I also really like the diversity of work – at a startup, you need to wear many hats working across technology, management, investment relations, and talking to customers – no day is ever the same!
Do you see AI incorporation as a future standard in motor engineering?
Absolutely. Traditional design relies on finite-element analysis and iterative manual tuning, which limits the number of design variants an engineer can realistically evaluate.
AI changes that equation – it can explore millions of candidates and find non-obvious trade-offs that a human would never think to try. The key is to tightly couple AI with physics-based simulation so that the results respect the underlying electromagnetic, mechanical, and thermal constraints.
I believe this physics-informed AI approach will become the standard way of working within the next decade.
As the new CEO, where do you see the future of Monumo under your leadership?
Our technology is already proving its value with customers, so the priority is scaling that commercial traction and the technology that enables it.
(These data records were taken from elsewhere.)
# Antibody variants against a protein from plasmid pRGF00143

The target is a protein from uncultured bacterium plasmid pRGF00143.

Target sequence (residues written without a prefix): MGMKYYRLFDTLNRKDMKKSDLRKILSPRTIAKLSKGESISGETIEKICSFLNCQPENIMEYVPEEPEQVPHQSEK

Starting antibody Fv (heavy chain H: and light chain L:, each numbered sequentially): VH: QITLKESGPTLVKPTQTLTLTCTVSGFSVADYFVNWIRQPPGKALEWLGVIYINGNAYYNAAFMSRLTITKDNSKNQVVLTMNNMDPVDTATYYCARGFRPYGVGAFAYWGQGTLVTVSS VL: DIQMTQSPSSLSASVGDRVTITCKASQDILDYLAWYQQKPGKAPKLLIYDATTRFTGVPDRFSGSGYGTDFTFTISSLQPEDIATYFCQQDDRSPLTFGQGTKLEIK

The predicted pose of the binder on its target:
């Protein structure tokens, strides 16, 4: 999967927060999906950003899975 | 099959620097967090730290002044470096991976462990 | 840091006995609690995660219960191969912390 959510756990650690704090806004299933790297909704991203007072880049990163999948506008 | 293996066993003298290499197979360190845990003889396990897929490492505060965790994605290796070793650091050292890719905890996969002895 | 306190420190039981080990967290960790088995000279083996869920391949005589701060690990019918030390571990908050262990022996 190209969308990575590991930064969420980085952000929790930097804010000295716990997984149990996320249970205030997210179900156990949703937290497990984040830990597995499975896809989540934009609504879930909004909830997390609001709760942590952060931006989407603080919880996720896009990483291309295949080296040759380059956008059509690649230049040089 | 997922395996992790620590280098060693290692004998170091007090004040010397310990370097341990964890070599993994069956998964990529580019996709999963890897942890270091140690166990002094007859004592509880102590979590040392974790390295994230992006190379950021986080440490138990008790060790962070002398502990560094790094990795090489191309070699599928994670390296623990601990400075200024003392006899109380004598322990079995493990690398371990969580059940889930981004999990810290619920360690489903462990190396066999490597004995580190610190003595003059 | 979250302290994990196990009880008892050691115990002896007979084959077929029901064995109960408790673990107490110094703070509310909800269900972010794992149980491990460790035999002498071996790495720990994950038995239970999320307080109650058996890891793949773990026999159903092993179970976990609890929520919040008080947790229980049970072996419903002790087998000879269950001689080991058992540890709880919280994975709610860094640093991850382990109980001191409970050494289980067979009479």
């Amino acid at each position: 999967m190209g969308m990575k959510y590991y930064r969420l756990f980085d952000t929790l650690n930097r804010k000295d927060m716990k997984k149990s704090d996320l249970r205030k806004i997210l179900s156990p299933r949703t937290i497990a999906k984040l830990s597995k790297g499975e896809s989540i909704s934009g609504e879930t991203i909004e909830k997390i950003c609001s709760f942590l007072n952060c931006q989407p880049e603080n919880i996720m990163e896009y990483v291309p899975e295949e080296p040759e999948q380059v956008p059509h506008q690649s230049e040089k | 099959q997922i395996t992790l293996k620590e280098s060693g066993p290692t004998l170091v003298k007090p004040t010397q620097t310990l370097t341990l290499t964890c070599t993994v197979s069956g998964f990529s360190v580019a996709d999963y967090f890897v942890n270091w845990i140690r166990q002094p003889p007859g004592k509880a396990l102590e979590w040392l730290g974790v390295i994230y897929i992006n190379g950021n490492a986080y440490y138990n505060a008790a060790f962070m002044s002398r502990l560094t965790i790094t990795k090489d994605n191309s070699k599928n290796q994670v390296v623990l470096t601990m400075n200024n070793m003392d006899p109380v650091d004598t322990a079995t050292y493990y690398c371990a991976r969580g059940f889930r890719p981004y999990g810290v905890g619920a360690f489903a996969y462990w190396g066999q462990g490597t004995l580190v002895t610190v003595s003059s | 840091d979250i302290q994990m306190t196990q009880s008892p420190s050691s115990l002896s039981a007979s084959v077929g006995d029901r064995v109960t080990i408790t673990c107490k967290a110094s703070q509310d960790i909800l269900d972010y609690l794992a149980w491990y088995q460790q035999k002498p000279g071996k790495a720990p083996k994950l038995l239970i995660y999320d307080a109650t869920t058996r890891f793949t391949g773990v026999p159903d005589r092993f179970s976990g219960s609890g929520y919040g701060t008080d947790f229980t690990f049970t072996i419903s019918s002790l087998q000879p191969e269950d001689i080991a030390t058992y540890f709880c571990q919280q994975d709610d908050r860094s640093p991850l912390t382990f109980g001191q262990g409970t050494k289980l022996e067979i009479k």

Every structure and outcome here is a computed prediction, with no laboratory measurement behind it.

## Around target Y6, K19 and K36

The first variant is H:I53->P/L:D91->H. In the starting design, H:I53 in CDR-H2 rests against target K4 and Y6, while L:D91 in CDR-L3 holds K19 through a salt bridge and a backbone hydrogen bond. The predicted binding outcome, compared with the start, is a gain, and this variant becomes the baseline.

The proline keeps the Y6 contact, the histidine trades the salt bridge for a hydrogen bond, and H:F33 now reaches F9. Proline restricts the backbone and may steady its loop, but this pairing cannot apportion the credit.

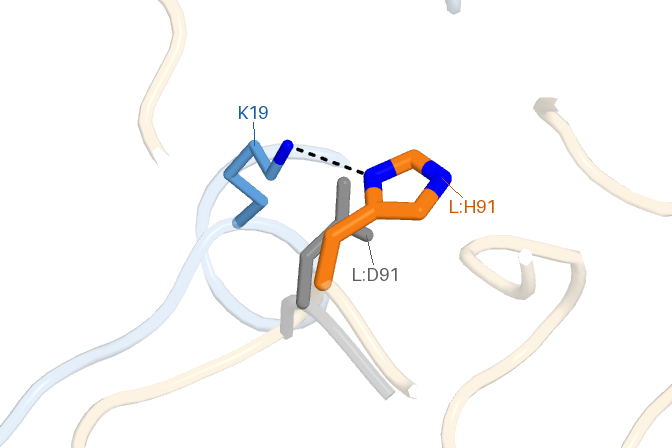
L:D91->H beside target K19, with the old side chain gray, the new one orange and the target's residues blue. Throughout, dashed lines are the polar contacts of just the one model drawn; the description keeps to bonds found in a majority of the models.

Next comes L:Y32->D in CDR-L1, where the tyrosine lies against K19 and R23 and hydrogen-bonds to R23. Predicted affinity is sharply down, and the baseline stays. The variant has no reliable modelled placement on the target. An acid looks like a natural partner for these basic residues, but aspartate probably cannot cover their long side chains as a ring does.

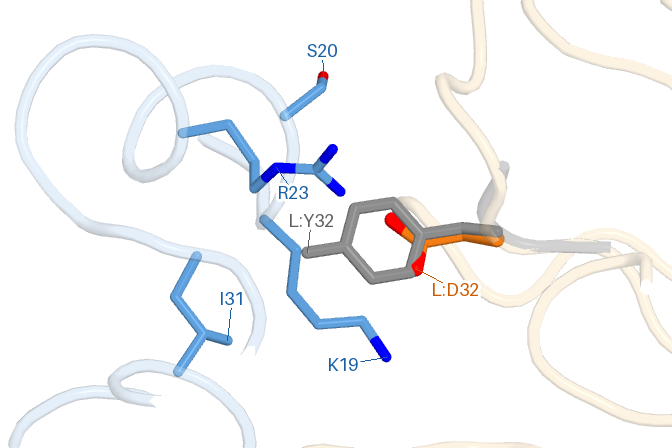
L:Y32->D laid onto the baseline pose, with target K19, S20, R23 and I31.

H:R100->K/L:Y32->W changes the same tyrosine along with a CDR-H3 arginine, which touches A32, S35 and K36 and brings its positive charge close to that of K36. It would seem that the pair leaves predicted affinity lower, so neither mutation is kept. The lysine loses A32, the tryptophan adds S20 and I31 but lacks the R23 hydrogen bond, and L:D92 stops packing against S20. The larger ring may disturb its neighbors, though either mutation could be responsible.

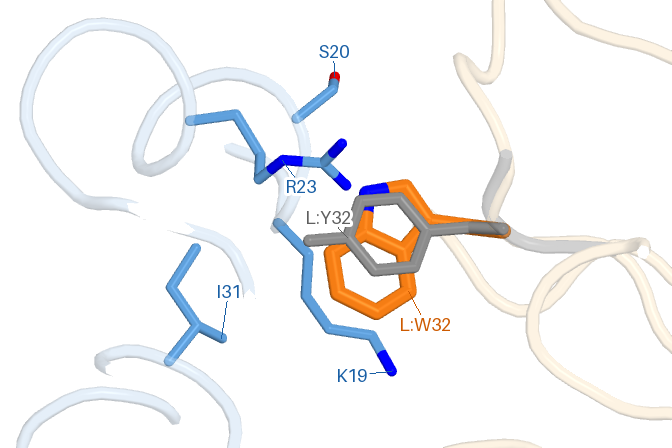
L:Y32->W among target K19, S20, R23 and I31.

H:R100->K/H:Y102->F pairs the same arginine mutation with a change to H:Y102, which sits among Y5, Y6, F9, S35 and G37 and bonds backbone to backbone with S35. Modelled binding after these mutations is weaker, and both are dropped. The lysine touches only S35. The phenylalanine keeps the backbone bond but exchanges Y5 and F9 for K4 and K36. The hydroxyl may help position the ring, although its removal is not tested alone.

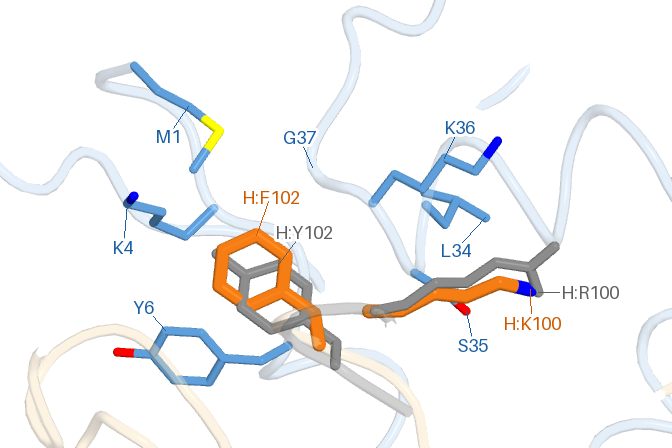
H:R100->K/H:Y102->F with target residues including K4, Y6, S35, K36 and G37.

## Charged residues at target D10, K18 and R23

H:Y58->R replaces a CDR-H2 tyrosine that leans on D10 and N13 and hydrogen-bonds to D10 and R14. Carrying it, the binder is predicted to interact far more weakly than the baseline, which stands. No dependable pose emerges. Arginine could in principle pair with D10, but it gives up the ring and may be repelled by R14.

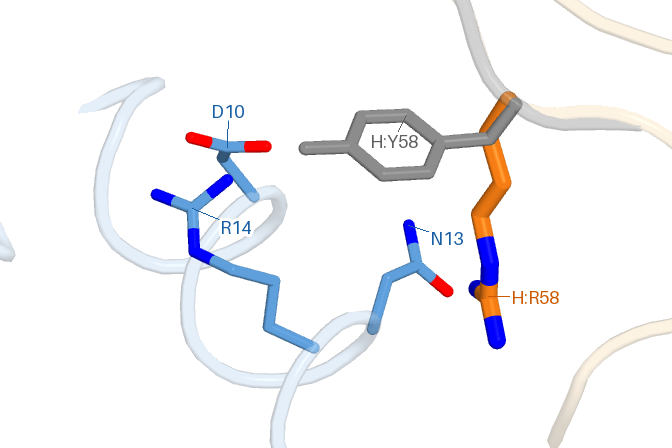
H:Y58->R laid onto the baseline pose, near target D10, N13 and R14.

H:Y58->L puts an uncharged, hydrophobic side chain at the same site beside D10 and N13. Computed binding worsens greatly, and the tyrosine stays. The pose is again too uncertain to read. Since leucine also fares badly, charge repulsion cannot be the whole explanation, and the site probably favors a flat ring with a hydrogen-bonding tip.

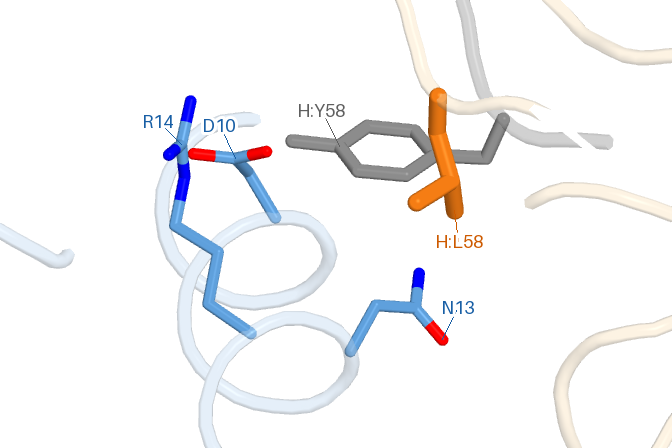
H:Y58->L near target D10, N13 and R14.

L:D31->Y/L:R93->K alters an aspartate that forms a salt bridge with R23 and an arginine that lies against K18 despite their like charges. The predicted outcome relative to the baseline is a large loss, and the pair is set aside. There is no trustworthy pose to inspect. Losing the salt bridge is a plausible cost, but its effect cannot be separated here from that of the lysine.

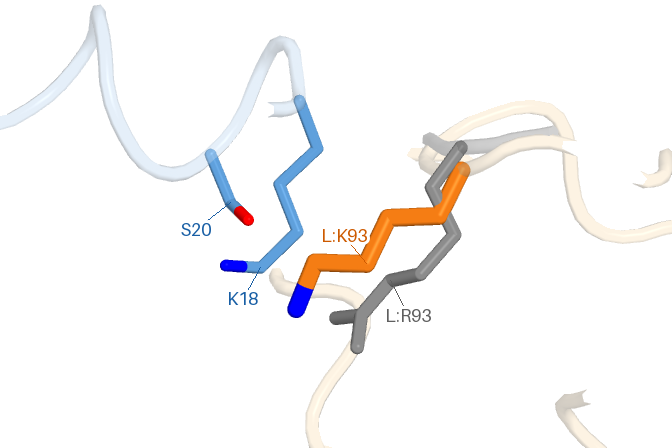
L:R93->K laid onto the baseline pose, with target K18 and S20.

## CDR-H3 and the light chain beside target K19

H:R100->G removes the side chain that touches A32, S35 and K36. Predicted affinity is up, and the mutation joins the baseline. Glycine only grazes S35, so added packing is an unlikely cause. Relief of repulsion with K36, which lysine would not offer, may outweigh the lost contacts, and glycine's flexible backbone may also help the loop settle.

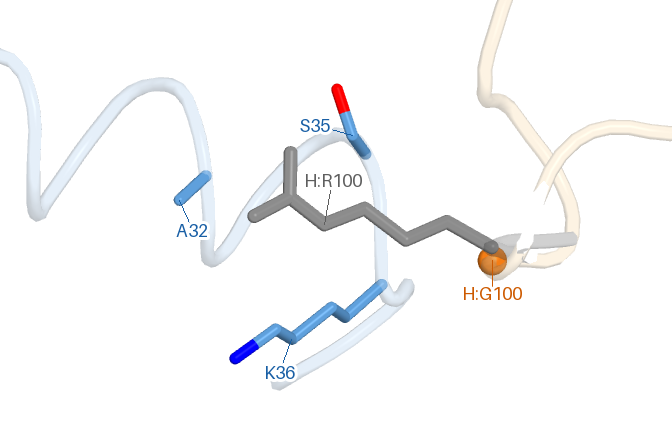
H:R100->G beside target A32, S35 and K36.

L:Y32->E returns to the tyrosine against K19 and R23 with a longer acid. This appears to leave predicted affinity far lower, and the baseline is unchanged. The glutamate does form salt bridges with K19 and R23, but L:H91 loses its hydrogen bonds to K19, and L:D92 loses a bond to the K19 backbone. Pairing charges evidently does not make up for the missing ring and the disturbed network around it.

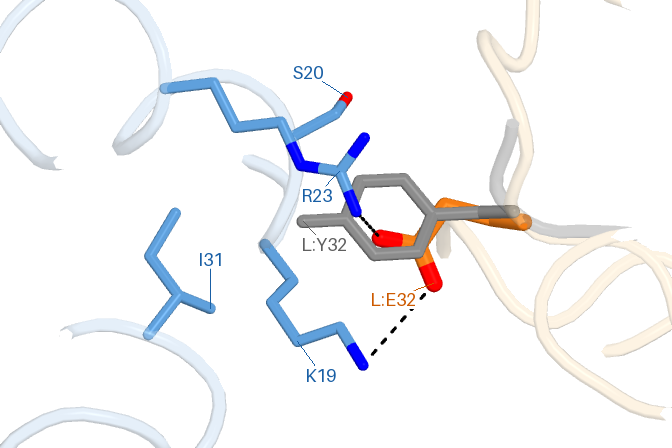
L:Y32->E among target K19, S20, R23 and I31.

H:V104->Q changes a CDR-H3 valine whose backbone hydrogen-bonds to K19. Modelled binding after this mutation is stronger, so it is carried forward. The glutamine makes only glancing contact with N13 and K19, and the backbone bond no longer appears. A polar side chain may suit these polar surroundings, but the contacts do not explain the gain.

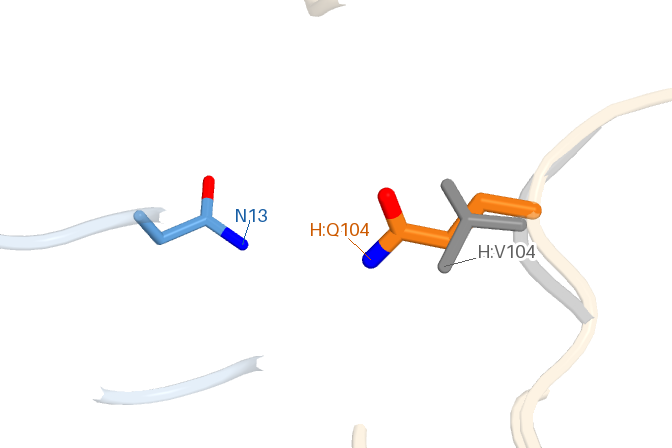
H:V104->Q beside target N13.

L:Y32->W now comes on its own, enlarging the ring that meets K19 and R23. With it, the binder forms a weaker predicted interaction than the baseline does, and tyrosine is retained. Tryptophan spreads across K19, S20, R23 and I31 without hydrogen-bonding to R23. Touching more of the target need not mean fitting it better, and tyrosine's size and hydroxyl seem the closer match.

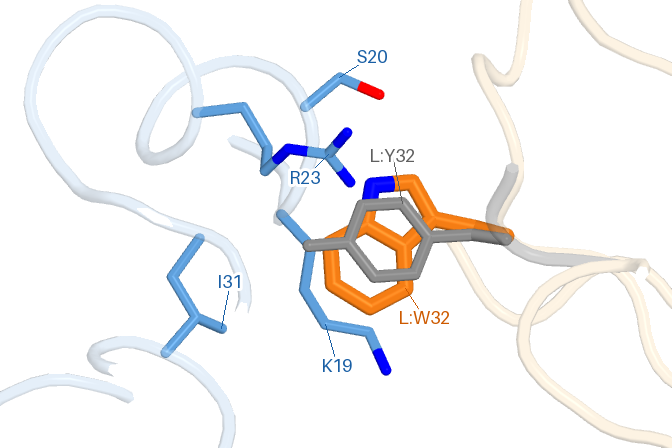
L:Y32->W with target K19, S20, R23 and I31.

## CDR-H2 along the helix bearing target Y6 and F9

This means more partnerships and a deeper impact on real production workflows.
I want Monumo to become the default design intelligence platform for electric motors across EVs, home appliances, industrial, and robotics.
Beyond the work of Monumo, what areas do you see as the most improvable using AI?
Scientific discovery more broadly is the obvious one.
AI can dramatically accelerate the search for better solutions in any situation where you have expensive simulations and high-dimensional trade-offs – whether that’s drug discovery, materials science, or energy system design.
Education is another area where AI’s ability to provide personalised feedback at scale could be genuinely transformative, particularly for people without access to world-class institutions.
Healthcare diagnostics is already showing remarkable results, with AI matching or exceeding specialists in areas like medical imaging.
Finally, climate and energy – optimising power grids, improving battery chemistry, making buildings more efficient – where speed genuinely matters given the timeline we’re working against.